U-Net Based Medical Image Segmentation on Breast Cancer Mammograms

Abstract

Breast cancer is still one of the main causes of cancer related mortality for the women throughout the world, where almost 670 000 reported death and over 2.3 million new cases in 2022. For improving the outcomes and reducing the treatment costs for patients, early detection of unhealthy lesions in breast medical images is quite important. In this study, using the Curated Breast Imaging Subset of the Digital Database for Screening Mammography (CBIS-DDSM) dataset a comprehensive deep-learning based segmentation pipeline is created to evaluate and solve challenges faced when working on high-resolution medical images, in this case breast mammograms with the help of U-Net deep learning architecture.
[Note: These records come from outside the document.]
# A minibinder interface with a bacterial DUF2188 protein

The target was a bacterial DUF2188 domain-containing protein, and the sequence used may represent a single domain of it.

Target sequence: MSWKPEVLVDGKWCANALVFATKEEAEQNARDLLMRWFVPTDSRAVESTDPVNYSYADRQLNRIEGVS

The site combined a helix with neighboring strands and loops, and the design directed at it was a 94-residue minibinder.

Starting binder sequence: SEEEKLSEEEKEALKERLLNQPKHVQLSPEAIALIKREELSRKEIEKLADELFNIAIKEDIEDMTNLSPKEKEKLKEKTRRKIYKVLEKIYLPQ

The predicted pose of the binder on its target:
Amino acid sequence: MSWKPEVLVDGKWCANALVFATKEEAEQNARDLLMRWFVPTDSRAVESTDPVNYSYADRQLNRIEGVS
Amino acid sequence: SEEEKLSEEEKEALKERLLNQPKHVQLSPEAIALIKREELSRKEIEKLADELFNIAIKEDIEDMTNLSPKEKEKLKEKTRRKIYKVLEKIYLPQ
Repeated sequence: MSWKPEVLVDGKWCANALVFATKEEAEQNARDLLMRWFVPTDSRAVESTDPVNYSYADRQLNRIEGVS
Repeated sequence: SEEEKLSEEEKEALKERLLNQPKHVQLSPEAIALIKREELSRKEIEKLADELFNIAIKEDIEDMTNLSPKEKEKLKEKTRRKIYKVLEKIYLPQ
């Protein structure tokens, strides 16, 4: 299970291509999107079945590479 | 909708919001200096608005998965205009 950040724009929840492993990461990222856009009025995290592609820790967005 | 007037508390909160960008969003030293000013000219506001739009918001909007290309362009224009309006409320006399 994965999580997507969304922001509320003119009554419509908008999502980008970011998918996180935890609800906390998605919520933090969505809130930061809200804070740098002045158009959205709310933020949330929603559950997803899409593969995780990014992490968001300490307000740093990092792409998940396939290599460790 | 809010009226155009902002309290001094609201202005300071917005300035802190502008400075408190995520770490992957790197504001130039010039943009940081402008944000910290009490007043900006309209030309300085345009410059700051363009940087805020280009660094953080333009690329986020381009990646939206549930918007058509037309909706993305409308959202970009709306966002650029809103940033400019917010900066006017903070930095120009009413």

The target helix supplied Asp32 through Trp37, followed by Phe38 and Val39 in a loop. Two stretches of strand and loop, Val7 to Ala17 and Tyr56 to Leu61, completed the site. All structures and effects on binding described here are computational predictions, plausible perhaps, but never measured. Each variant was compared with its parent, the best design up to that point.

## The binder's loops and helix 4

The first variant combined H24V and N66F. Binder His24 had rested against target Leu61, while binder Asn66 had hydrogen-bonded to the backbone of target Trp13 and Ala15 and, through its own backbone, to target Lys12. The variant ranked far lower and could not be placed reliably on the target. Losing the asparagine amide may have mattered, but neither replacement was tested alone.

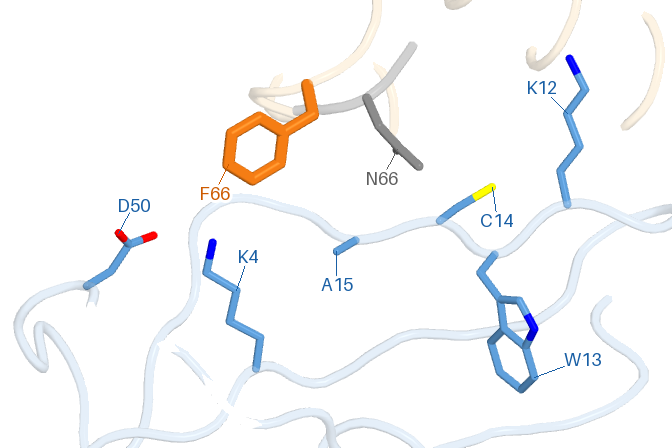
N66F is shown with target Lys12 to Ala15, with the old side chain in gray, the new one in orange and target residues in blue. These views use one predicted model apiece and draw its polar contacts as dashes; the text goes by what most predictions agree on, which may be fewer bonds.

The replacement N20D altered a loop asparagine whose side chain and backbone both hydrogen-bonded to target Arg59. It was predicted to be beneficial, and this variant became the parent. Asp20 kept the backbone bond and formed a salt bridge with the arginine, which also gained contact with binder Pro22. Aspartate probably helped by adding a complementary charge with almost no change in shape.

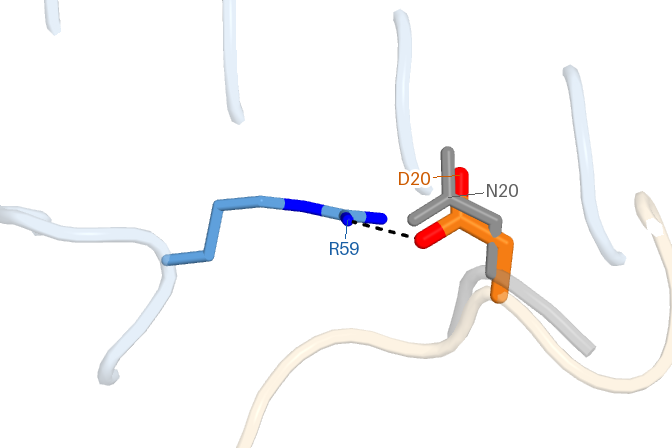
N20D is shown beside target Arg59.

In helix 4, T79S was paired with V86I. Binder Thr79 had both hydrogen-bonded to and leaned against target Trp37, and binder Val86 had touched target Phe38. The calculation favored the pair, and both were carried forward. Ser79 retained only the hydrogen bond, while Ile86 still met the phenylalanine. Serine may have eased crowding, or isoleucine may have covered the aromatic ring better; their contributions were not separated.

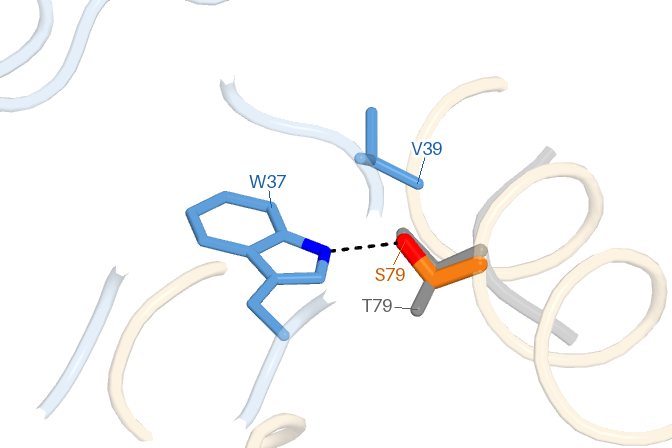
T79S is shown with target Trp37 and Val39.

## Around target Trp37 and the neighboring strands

Starting with CBIS-DDSM dataset, the first addressed issue has been general preprocessing issues in the dataset such as combining full mammograms and region-of-interest (ROI) masks with the help of automated dictionary mapping for preparing them for augmentation. Augmentation step is done by cropping image mask pairs into n × n grids (for n ranging from 2 to 16) with the shape 256 × 256. These pairs are then fed into a U-Net model optimized with a composite loss function which is a combination of binary cross-entropy and Dice loss. During the inference, those patch-level probability maps are combined into a full size mammogram images and masks, and comprehensive pixel-count thresholding techniques such as intersection and union of them are employed. For each of the images inside the test set, the threshold value t which maximizes the Intersection over Union (IoU) is selected and compared to the original ROI mask of that exact image. Final achieved metrics values are: average IoU value of 0.60, average accuracy of 0.99, precision value of 0.72, recall value of 0.77, and finally F1 score of 0.71. According to those qualitative results, the model reliably detects the lesion boundaries even in some challenging scenarios where the mammogram have some dense tissues. It is noteworthy to highlight that cropping-based U-Net architecture might have a potential to work and imrpove with different mechanisms in the future.